▼

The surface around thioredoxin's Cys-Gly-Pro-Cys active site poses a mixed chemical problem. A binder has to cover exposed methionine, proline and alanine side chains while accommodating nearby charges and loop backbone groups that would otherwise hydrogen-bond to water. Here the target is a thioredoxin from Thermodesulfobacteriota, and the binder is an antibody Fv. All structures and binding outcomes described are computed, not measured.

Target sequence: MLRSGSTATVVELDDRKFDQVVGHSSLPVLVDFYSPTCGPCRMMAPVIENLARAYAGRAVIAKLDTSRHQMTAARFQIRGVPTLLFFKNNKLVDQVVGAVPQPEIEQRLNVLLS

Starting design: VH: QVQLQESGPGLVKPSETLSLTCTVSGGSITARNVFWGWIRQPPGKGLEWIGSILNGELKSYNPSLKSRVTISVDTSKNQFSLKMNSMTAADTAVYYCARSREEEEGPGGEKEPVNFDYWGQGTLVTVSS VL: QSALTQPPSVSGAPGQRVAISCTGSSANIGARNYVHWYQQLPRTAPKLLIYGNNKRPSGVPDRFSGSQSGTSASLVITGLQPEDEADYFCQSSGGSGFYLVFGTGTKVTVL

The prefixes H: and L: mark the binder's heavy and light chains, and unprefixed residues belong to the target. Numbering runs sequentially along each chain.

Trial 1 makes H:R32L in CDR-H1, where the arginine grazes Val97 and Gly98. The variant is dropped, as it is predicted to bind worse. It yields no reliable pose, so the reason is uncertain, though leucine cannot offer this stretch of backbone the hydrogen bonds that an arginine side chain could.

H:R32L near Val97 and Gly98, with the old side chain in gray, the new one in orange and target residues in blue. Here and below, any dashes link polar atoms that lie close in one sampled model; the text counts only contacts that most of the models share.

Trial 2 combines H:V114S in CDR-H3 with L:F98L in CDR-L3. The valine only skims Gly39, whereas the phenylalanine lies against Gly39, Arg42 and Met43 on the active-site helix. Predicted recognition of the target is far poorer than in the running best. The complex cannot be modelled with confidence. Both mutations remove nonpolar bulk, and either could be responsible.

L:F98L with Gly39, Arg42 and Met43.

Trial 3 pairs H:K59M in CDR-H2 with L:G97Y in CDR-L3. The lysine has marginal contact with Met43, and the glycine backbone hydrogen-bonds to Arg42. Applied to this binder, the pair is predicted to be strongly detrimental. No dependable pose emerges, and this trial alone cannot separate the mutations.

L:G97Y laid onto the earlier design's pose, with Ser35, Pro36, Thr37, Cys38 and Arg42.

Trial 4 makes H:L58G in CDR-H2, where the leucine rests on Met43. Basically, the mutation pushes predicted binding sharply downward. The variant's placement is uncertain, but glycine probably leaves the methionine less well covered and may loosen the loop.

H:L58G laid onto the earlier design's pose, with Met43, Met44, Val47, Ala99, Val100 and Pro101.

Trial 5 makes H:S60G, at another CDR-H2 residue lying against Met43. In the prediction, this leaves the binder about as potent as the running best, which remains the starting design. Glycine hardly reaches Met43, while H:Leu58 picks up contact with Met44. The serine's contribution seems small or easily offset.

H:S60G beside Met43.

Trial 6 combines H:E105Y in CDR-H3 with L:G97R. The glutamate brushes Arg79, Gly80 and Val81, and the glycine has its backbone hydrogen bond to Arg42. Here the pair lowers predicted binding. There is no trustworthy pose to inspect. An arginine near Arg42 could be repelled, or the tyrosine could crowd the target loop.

▲

The required output is a copy of each line in the records where the string "earlier" occurs.

■ OUTPUT FOR THIS TASK
L:G97Y laid onto the earlier design's pose, with Ser35, Pro36, Thr37, Cys38 and Arg42.
H:L58G laid onto the earlier design's pose, with Met43, Met44, Val47, Ala99, Val100 and Pro101.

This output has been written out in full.